**Task objective**
Only those lines running from the start of the listing below through the line that holds "Target, the PTS" are to be written out, exactly and in full.

**Data excerpts**
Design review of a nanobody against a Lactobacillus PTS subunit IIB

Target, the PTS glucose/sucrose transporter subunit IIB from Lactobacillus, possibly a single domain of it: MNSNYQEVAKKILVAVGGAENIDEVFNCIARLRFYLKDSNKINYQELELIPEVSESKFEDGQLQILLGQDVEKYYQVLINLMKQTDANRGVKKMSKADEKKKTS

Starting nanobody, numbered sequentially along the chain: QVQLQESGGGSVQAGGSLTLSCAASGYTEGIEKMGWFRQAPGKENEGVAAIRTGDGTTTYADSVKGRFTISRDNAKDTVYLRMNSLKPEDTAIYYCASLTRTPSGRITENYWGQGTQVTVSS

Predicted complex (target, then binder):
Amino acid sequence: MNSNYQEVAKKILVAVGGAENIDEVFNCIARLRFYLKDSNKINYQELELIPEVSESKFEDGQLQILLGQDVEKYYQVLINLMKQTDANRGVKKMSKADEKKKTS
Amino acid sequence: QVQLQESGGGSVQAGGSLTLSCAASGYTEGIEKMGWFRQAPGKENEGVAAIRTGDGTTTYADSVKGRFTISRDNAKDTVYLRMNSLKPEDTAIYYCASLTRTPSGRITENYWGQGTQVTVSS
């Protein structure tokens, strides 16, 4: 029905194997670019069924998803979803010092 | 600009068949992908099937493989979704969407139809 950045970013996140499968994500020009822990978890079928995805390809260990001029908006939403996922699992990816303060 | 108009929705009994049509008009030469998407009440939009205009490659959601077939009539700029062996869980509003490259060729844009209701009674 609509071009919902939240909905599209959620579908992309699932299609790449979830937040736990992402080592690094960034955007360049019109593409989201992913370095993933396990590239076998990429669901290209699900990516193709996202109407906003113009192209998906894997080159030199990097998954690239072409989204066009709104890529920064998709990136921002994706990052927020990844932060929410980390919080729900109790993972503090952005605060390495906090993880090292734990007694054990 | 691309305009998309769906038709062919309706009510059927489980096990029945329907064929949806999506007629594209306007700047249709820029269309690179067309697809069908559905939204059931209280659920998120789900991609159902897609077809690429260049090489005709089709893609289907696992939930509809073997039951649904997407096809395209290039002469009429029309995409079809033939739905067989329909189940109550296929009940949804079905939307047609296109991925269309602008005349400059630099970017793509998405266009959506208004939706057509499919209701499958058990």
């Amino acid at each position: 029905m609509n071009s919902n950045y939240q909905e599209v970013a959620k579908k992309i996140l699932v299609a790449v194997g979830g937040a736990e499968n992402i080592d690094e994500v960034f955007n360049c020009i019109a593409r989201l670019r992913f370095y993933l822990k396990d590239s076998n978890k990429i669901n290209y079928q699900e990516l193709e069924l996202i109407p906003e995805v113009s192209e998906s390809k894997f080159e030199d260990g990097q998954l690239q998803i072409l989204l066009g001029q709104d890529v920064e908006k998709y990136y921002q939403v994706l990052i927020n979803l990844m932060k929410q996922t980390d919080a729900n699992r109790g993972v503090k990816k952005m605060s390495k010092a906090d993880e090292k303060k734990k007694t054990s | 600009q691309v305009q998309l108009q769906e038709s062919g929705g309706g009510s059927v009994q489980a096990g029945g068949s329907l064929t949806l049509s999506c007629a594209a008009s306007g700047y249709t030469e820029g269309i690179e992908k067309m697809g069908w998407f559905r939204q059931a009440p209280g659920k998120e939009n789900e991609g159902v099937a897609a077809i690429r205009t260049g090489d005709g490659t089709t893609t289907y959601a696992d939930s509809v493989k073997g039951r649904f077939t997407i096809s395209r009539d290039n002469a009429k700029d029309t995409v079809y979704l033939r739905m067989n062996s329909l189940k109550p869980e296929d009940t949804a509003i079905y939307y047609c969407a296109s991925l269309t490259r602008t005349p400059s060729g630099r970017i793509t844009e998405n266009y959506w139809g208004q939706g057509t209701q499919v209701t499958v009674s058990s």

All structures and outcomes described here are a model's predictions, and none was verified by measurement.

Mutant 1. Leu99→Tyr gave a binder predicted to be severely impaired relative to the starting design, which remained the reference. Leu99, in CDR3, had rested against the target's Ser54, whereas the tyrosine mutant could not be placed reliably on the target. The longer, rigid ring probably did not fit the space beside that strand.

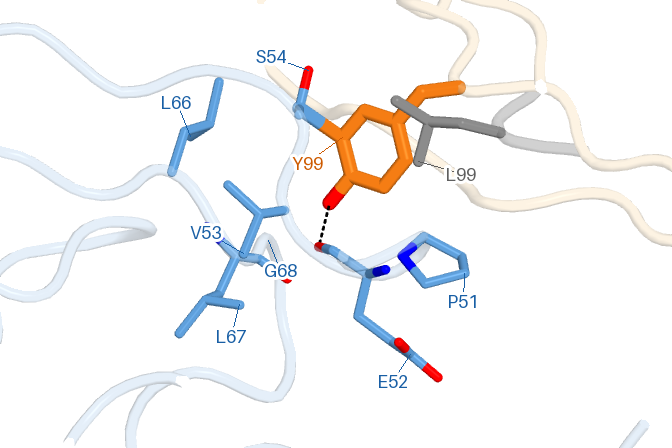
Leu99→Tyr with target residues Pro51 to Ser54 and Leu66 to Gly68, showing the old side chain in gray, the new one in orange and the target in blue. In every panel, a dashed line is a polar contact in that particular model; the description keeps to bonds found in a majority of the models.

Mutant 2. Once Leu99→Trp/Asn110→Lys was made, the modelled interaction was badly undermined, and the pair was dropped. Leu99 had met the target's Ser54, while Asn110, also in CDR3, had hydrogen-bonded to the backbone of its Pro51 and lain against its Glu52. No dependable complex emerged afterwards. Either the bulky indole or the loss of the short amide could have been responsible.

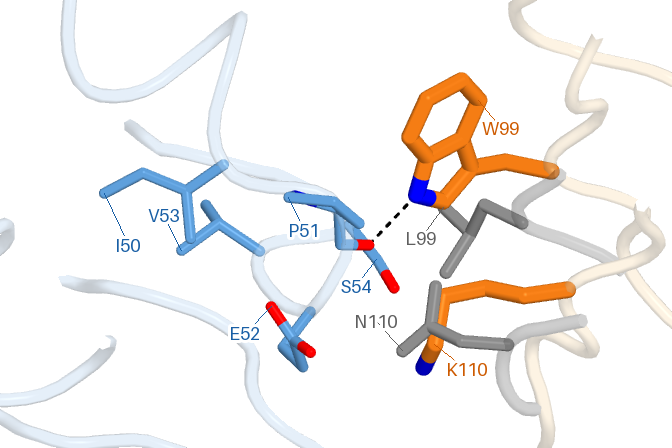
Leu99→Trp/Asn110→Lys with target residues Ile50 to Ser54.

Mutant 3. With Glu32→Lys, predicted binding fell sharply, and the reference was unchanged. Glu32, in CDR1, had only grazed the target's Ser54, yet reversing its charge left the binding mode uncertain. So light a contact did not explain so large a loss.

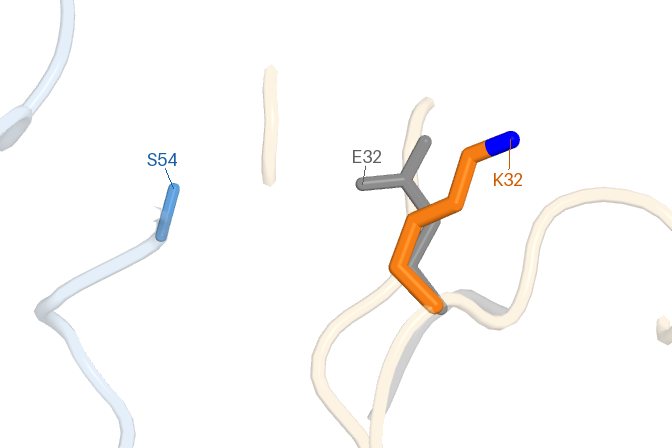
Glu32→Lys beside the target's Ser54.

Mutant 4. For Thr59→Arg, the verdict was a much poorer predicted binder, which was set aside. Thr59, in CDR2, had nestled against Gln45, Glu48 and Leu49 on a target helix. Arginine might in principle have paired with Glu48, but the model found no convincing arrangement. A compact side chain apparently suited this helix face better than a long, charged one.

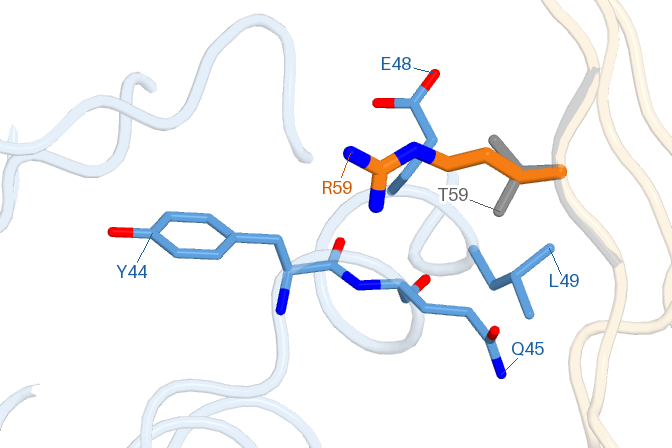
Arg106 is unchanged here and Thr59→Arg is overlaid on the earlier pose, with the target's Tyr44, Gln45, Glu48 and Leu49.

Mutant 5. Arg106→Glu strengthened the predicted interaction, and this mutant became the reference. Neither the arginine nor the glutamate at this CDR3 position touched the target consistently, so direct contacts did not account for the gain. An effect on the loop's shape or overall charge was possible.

**Solution to this problem**
Design review of a nanobody against a Lactobacillus PTS subunit IIB

Target, the PTS glucose/sucrose transporter subunit IIB from Lactobacillus, possibly a single domain of it: MNSNYQEVAKKILVAVGGAENIDEVFNCIARLRFYLKDSNKINYQELELIPEVSESKFEDGQLQILLGQDVEKYYQVLINLMKQTDANRGVKKMSKADEKKKTS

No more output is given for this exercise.